## Exercise details
Once you find the line below that has "Each variant carries", output it and every line after it exactly, stopping after the line that has "E53D near target I75.", with no pictures.

## Records to use

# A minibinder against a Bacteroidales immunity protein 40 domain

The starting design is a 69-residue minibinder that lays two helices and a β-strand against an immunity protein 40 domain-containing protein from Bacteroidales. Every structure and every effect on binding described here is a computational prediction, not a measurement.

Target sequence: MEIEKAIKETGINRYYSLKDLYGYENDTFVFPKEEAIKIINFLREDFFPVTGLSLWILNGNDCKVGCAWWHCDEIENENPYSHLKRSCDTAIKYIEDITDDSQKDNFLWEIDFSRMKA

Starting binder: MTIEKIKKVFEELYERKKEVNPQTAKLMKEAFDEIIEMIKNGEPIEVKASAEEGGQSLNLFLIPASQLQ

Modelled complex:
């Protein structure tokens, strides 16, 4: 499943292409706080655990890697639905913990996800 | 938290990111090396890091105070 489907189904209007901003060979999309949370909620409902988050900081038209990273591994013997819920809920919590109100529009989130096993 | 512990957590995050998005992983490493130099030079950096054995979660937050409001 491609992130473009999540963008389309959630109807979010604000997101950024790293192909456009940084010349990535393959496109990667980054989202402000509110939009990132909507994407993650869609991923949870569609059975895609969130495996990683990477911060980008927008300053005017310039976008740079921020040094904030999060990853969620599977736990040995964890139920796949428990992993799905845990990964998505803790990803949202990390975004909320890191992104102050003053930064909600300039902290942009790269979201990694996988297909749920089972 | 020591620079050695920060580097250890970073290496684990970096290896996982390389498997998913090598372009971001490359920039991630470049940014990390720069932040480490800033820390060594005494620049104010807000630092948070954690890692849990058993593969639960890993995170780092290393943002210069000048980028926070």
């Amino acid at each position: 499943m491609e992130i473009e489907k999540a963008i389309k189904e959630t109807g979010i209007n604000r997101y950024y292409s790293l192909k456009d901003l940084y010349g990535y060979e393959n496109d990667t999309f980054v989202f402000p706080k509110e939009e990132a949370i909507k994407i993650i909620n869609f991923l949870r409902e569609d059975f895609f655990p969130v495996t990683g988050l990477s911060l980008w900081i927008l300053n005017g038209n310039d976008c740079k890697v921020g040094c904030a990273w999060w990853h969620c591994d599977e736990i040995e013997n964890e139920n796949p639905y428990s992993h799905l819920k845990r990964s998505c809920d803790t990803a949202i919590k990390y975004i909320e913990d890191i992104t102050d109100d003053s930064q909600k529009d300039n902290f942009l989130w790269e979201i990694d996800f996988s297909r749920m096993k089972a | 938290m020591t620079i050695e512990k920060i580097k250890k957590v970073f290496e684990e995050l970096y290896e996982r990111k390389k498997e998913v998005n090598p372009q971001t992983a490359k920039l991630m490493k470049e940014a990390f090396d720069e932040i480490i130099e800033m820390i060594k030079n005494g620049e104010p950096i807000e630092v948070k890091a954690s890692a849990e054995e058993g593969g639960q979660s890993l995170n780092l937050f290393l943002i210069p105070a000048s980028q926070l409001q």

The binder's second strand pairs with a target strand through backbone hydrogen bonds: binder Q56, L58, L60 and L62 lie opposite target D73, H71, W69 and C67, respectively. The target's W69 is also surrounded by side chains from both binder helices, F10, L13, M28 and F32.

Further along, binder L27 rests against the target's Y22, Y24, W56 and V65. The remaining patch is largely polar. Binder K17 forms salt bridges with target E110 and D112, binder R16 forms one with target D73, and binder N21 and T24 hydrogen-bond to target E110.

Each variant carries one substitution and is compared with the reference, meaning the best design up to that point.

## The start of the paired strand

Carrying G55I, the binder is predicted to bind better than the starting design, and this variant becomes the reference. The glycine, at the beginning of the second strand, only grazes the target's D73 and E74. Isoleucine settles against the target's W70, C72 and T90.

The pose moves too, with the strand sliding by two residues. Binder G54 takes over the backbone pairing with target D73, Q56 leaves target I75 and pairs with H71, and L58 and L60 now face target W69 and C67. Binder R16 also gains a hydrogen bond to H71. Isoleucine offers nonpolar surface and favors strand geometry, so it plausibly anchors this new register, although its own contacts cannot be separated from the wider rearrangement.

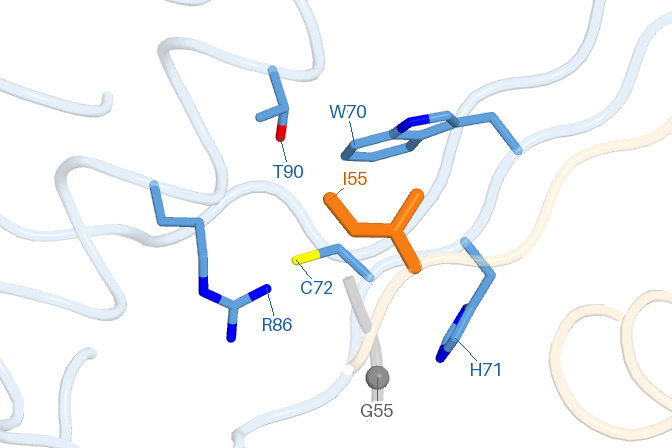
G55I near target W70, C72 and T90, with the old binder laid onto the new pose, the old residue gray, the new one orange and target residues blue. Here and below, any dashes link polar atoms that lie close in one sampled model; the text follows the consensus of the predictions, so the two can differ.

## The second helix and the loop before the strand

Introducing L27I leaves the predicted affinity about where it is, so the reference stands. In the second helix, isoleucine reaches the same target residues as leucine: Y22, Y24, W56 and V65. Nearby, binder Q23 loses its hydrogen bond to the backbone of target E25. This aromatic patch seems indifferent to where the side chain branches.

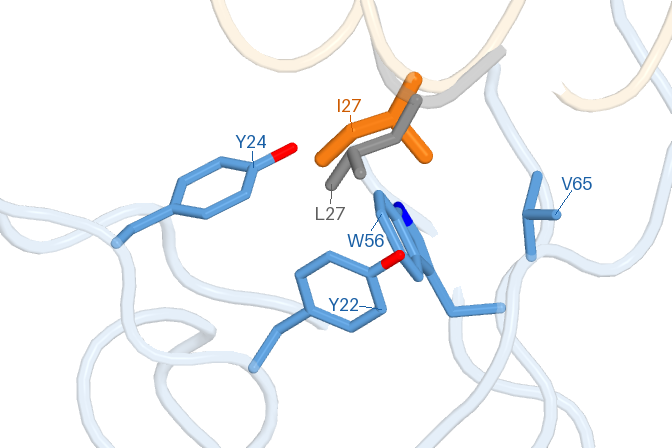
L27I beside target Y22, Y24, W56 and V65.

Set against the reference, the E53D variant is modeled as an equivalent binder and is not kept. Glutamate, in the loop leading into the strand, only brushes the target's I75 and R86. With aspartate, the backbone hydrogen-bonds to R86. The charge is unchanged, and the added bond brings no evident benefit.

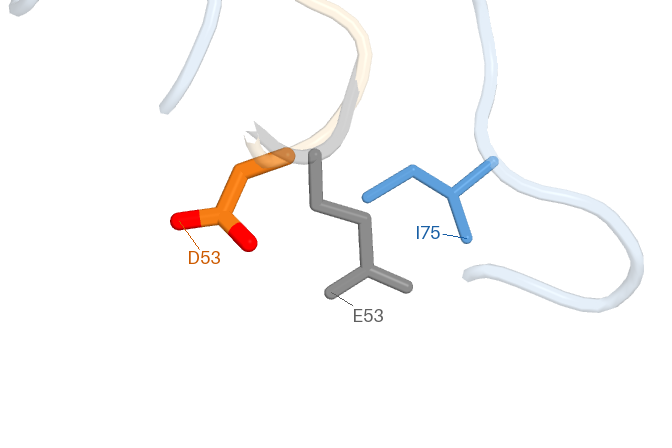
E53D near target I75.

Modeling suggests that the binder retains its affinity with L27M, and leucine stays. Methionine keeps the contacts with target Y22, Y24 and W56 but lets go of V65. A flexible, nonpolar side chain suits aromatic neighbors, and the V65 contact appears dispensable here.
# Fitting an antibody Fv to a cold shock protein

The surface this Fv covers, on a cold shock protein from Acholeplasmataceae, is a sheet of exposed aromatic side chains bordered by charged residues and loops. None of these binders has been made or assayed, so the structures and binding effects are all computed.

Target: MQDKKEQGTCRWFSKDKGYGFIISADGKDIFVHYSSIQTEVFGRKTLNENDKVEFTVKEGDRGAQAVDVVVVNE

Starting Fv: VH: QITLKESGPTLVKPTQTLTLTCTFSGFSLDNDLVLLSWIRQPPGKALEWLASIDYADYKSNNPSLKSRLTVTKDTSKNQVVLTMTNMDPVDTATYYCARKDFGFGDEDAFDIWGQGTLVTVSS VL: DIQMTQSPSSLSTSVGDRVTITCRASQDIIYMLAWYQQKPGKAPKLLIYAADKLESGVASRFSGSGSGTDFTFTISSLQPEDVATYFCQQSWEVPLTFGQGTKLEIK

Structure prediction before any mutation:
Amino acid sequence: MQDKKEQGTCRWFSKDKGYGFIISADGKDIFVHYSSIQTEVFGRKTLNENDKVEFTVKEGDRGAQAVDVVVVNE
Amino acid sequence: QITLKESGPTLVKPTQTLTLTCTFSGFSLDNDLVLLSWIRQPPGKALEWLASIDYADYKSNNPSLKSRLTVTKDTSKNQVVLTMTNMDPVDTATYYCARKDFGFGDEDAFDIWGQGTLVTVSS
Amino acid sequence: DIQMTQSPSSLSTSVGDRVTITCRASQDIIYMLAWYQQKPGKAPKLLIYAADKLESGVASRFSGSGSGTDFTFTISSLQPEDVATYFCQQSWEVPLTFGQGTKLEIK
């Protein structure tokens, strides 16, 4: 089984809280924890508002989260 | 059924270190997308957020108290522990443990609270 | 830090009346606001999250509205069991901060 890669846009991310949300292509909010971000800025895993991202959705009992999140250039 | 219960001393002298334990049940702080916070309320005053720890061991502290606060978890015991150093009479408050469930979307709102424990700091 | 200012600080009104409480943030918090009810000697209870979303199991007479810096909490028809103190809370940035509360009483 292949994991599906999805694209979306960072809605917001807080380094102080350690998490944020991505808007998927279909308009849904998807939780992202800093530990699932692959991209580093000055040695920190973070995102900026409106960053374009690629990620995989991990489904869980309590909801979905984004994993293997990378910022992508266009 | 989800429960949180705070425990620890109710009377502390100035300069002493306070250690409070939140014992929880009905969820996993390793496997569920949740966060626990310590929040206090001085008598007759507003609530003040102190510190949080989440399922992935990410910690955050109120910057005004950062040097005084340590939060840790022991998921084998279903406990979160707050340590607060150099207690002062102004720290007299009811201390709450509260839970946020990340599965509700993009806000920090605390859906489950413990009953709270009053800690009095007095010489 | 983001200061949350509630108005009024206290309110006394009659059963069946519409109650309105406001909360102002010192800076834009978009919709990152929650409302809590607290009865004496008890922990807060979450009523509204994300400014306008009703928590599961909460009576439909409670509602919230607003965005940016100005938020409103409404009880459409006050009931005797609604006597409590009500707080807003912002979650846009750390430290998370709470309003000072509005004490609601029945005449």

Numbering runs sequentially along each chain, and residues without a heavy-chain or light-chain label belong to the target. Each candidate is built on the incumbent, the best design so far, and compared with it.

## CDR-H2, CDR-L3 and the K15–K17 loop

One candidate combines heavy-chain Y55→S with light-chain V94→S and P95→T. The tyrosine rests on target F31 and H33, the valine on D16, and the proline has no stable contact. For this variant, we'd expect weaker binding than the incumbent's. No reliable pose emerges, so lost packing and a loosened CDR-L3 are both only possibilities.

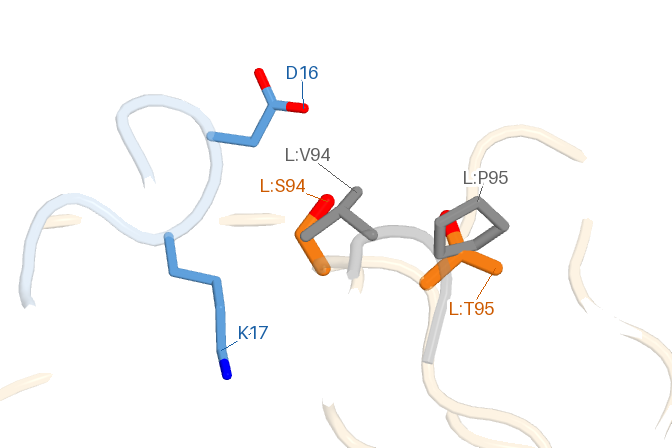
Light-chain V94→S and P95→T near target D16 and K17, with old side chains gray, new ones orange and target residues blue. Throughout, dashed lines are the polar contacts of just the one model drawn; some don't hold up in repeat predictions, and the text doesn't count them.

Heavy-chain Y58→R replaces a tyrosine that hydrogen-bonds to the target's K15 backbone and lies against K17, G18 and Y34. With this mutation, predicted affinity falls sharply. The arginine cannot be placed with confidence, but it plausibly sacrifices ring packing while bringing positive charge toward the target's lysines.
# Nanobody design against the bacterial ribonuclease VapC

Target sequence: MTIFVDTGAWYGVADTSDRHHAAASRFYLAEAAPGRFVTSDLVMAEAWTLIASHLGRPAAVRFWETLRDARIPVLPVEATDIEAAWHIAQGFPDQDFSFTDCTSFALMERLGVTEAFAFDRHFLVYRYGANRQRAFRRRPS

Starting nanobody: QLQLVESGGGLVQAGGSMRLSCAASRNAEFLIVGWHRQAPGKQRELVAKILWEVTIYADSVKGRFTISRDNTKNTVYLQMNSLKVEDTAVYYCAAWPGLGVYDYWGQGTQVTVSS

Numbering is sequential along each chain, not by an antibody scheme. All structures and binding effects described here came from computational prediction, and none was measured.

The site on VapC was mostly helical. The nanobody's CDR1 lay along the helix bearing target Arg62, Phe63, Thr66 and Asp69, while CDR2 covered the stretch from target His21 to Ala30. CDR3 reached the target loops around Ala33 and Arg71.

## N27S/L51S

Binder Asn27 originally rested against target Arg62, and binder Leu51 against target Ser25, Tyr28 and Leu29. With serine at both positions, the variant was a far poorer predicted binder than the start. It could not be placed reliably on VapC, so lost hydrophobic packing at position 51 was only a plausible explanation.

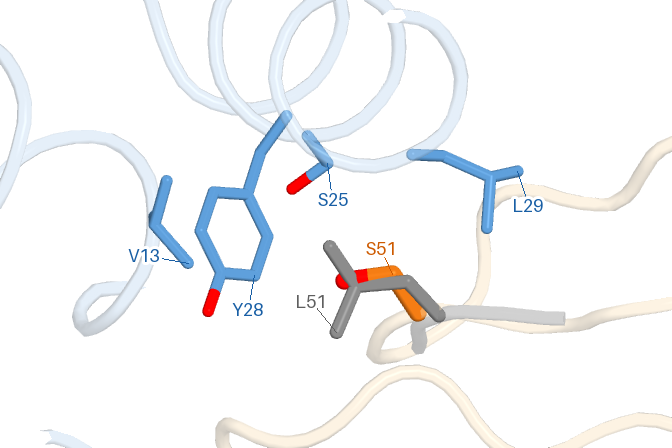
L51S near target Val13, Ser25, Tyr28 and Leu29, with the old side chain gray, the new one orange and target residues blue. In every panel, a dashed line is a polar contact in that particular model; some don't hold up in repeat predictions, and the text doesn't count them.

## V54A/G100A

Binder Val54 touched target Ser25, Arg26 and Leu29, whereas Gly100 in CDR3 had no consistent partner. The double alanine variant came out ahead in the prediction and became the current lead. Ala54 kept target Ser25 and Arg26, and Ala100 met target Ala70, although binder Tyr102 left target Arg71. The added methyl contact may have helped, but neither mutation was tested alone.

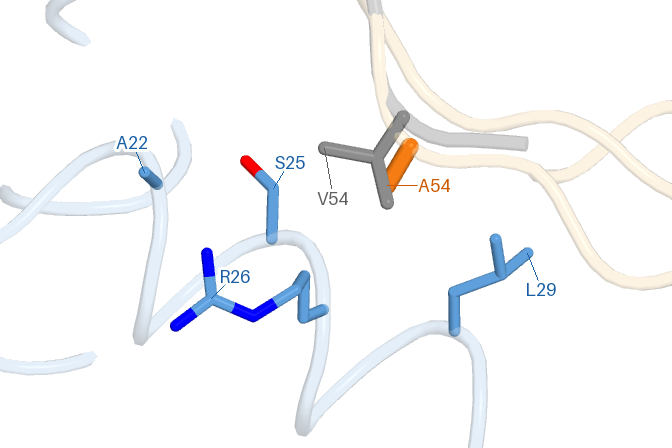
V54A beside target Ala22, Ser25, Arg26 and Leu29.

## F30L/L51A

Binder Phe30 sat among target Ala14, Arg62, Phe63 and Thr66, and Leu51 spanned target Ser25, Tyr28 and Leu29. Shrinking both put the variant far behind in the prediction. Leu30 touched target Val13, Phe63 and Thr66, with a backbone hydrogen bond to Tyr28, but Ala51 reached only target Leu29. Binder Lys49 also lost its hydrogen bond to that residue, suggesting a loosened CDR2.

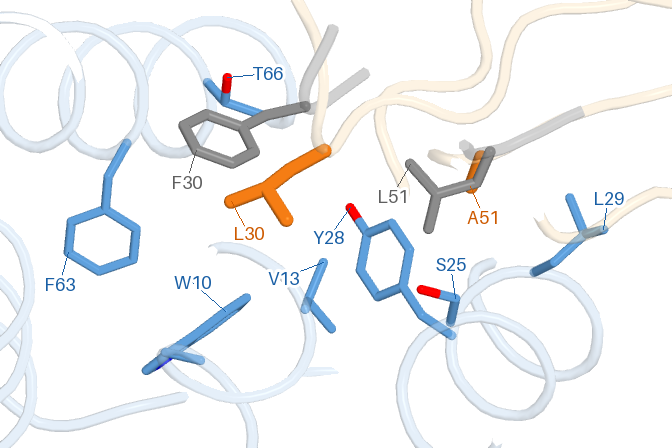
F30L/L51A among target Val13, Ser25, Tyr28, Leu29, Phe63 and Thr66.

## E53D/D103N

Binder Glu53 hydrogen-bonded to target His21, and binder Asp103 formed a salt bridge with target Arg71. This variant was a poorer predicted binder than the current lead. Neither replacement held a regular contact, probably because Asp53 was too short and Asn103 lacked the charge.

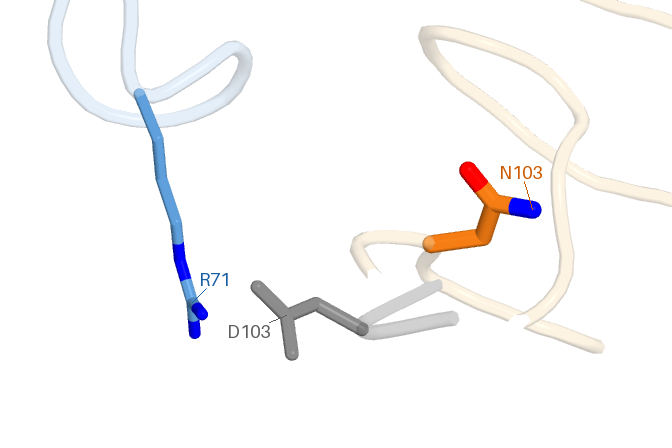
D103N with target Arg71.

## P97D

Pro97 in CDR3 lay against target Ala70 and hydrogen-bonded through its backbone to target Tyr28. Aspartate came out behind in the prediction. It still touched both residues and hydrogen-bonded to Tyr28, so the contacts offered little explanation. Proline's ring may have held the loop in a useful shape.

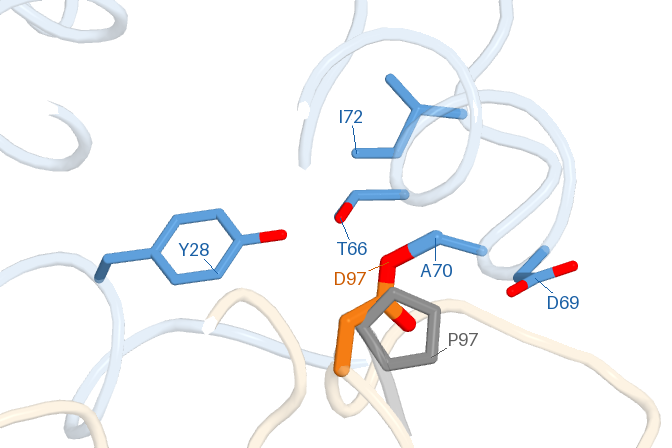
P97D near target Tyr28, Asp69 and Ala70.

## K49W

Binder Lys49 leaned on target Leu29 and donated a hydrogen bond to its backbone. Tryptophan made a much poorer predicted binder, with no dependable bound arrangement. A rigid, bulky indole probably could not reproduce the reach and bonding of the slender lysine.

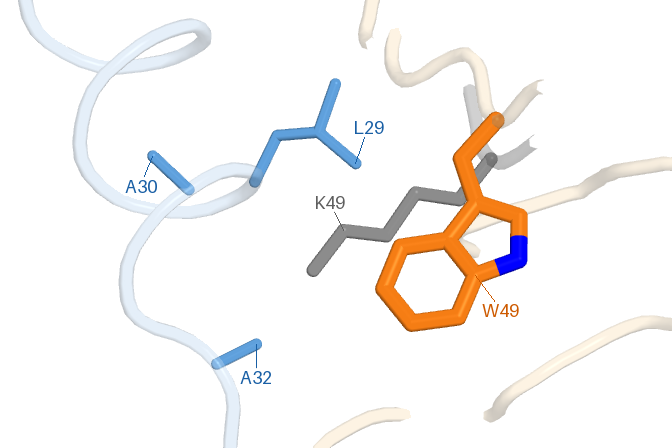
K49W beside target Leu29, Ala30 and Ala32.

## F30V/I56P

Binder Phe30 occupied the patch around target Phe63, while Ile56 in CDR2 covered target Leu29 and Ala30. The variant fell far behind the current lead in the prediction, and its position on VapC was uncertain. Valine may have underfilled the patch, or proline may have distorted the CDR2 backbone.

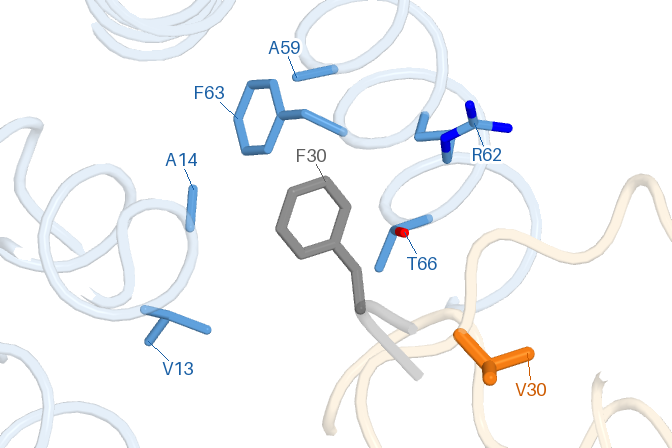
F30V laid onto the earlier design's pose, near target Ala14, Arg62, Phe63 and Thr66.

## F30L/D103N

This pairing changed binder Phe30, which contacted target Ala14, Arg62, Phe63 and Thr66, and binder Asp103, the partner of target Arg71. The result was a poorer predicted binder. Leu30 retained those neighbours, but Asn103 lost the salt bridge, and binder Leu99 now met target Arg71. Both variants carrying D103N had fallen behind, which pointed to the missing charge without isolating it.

## Response to this task
Each variant carries one substitution and is compared with the reference, meaning the best design up to that point.

## The start of the paired strand

Carrying G55I, the binder is predicted to bind better than the starting design, and this variant becomes the reference. The glycine, at the beginning of the second strand, only grazes the target's D73 and E74. Isoleucine settles against the target's W70, C72 and T90.

The pose moves too, with the strand sliding by two residues. Binder G54 takes over the backbone pairing with target D73, Q56 leaves target I75 and pairs with H71, and L58 and L60 now face target W69 and C67. Binder R16 also gains a hydrogen bond to H71. Isoleucine offers nonpolar surface and favors strand geometry, so it plausibly anchors this new register, although its own contacts cannot be separated from the wider rearrangement.

G55I near target W70, C72 and T90, with the old binder laid onto the new pose, the old residue gray, the new one orange and target residues blue. Here and below, any dashes link polar atoms that lie close in one sampled model; the text follows the consensus of the predictions, so the two can differ.

## The second helix and the loop before the strand

Introducing L27I leaves the predicted affinity about where it is, so the reference stands. In the second helix, isoleucine reaches the same target residues as leucine: Y22, Y24, W56 and V65. Nearby, binder Q23 loses its hydrogen bond to the backbone of target E25. This aromatic patch seems indifferent to where the side chain branches.

L27I beside target Y22, Y24, W56 and V65.

Set against the reference, the E53D variant is modeled as an equivalent binder and is not kept. Glutamate, in the loop leading into the strand, only brushes the target's I75 and R86. With aspartate, the backbone hydrogen-bonds to R86. The charge is unchanged, and the added bond brings no evident benefit.

E53D near target I75.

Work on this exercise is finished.